===== SUPPLIED INFORMATION

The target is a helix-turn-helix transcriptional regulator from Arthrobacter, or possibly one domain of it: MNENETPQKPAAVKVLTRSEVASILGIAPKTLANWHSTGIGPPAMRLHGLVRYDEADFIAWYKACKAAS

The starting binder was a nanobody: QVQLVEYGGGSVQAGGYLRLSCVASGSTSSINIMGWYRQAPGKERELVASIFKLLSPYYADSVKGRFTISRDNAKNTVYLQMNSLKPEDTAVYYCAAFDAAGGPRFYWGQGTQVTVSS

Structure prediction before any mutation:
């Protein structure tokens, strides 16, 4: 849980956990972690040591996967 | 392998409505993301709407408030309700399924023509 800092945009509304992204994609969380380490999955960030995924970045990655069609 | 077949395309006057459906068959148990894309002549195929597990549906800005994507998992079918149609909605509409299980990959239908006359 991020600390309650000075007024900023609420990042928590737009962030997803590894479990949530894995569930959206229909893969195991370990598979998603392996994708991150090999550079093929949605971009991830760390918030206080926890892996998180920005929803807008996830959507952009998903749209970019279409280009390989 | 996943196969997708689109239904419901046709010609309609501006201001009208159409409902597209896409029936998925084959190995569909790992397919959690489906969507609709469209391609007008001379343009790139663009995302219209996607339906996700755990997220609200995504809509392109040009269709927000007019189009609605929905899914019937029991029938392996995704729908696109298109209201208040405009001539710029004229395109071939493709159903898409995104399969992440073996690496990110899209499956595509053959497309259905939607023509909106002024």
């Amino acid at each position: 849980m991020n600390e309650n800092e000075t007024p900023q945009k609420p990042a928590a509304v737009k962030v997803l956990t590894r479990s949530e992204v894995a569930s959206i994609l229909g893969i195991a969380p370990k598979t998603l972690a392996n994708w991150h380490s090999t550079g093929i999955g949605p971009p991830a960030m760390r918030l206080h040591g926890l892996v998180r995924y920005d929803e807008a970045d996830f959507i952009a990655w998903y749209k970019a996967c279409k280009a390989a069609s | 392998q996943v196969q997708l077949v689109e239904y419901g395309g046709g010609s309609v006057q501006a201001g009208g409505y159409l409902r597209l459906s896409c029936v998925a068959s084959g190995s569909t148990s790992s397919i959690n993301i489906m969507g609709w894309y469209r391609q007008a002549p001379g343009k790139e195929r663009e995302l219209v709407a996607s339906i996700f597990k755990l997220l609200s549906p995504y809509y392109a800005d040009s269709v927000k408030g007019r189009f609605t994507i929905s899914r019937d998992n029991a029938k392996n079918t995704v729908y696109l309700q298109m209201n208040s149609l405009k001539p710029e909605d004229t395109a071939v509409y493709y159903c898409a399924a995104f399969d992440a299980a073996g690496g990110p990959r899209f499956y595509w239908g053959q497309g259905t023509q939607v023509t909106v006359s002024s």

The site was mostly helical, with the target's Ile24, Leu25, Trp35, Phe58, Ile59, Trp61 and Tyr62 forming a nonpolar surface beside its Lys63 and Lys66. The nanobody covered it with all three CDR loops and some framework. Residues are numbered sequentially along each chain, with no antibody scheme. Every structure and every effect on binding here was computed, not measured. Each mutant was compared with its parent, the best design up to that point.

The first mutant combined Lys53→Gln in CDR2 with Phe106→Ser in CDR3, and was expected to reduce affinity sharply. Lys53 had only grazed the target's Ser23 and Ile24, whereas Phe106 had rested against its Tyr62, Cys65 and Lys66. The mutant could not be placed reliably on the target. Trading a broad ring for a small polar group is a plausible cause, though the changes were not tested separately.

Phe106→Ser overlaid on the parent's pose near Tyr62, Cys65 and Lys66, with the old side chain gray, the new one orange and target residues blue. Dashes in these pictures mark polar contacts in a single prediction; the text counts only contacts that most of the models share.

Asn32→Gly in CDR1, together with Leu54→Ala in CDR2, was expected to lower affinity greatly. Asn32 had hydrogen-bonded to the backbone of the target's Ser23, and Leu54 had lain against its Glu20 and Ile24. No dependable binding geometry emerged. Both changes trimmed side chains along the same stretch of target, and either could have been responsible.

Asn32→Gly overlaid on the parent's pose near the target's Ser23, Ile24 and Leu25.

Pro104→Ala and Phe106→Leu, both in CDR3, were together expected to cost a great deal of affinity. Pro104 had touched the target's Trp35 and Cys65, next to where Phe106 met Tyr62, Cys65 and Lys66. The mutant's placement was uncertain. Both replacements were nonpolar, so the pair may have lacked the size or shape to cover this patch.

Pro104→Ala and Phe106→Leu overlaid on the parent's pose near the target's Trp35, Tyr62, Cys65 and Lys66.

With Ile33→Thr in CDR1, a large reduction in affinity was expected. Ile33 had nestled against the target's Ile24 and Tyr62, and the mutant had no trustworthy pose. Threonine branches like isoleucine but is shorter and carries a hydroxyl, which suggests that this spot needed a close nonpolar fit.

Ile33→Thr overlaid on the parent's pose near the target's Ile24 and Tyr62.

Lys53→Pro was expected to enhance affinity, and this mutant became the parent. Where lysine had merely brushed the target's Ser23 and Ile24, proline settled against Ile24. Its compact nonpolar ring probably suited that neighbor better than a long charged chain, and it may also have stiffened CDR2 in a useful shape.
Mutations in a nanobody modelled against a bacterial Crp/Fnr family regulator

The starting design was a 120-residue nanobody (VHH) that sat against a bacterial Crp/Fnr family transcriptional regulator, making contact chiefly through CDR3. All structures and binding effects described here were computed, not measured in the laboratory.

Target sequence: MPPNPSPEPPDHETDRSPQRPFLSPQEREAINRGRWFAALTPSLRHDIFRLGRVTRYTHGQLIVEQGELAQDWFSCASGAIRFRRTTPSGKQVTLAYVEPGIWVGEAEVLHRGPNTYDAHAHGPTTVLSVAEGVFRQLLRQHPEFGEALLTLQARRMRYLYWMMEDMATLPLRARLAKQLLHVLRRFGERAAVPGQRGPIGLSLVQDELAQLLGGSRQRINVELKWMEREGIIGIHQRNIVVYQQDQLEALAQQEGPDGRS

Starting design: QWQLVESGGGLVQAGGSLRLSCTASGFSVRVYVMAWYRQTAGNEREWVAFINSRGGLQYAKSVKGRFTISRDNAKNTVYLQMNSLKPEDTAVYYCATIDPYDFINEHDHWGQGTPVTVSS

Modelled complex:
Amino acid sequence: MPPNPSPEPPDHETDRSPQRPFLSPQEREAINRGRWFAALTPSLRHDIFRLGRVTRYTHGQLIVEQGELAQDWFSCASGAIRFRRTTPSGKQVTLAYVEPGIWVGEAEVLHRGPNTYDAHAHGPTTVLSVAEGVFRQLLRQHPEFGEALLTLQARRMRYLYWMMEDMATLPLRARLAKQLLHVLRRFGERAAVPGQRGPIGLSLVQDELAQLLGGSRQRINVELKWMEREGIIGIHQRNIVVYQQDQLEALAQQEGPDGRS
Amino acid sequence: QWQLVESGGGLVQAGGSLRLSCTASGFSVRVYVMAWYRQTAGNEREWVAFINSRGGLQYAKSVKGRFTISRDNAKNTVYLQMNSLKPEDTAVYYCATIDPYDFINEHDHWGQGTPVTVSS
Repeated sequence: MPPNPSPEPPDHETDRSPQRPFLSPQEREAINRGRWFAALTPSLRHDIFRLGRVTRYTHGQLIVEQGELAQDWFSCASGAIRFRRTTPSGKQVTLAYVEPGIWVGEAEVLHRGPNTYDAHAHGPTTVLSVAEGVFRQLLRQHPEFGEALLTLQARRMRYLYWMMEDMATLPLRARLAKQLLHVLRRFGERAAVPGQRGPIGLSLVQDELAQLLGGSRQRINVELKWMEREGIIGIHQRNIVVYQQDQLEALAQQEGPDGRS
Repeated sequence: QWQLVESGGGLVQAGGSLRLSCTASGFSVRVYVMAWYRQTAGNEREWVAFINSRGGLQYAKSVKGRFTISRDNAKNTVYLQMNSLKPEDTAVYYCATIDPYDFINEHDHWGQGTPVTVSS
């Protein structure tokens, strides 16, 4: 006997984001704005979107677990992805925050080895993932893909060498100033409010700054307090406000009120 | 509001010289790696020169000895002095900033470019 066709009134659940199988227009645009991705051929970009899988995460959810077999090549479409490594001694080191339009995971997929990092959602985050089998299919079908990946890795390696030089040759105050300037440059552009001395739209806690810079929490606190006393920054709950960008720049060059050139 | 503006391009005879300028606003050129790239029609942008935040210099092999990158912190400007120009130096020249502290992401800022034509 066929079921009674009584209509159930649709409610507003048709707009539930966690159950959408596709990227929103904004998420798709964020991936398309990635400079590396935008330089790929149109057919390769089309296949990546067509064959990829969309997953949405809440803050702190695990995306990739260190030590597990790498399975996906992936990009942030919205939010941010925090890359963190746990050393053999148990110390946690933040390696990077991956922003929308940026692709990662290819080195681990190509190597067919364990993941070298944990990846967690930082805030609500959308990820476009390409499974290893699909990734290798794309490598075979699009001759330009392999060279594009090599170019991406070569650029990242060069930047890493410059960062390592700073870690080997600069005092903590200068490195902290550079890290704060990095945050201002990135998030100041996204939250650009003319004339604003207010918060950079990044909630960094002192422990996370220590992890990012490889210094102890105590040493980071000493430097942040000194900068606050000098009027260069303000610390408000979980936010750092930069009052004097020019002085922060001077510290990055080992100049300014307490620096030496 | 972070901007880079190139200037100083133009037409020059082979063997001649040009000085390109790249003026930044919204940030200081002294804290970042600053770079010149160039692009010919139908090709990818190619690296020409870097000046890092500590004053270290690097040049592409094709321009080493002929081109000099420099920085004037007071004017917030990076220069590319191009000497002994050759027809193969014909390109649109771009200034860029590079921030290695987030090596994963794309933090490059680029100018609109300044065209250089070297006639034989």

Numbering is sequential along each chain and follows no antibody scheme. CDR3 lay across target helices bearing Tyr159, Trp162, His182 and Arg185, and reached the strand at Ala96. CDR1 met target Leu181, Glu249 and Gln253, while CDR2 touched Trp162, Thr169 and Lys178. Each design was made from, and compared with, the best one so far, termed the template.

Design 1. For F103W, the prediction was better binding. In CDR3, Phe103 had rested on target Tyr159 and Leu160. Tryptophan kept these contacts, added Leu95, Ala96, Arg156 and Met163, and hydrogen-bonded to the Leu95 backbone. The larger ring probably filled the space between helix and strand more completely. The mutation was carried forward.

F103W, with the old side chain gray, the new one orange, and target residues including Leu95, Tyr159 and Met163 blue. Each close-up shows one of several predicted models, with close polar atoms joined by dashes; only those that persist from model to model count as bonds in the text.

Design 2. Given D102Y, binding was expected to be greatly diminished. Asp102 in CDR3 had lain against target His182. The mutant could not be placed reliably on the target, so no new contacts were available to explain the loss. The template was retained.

==========

- [EXERCISE INSTRUCTIONS] The answer must consist of every line from the data that contains the word "MPPNPSPEPPDHETDRSPQRPFLSPQEREAINRGRWFAALTPSLRHDIFRLGRVTRYTHGQLIVEQGELAQDWFSCASGAIRFRRTTPSGKQVTLAYVEPGIWVGEAEVLHRGPNTYDAHAHGPTTVLSVAEGVFRQLLRQHPEFGEALLTLQARRMRYLYWMMEDMATLPLRARLAKQLLHVLRRFGERAAVPGQRGPIGLSLVQDELAQLLGGSRQRINVELKWMEREGIIGIHQRNIVVYQQDQLEALAQQEGPDGRS".

- [SOLUTION TO THIS EXERCISE]
Target sequence: MPPNPSPEPPDHETDRSPQRPFLSPQEREAINRGRWFAALTPSLRHDIFRLGRVTRYTHGQLIVEQGELAQDWFSCASGAIRFRRTTPSGKQVTLAYVEPGIWVGEAEVLHRGPNTYDAHAHGPTTVLSVAEGVFRQLLRQHPEFGEALLTLQARRMRYLYWMMEDMATLPLRARLAKQLLHVLRRFGERAAVPGQRGPIGLSLVQDELAQLLGGSRQRINVELKWMEREGIIGIHQRNIVVYQQDQLEALAQQEGPDGRS
Amino acid sequence: MPPNPSPEPPDHETDRSPQRPFLSPQEREAINRGRWFAALTPSLRHDIFRLGRVTRYTHGQLIVEQGELAQDWFSCASGAIRFRRTTPSGKQVTLAYVEPGIWVGEAEVLHRGPNTYDAHAHGPTTVLSVAEGVFRQLLRQHPEFGEALLTLQARRMRYLYWMMEDMATLPLRARLAKQLLHVLRRFGERAAVPGQRGPIGLSLVQDELAQLLGGSRQRINVELKWMEREGIIGIHQRNIVVYQQDQLEALAQQEGPDGRS
Repeated sequence: MPPNPSPEPPDHETDRSPQRPFLSPQEREAINRGRWFAALTPSLRHDIFRLGRVTRYTHGQLIVEQGELAQDWFSCASGAIRFRRTTPSGKQVTLAYVEPGIWVGEAEVLHRGPNTYDAHAHGPTTVLSVAEGVFRQLLRQHPEFGEALLTLQARRMRYLYWMMEDMATLPLRARLAKQLLHVLRRFGERAAVPGQRGPIGLSLVQDELAQLLGGSRQRINVELKWMEREGIIGIHQRNIVVYQQDQLEALAQQEGPDGRS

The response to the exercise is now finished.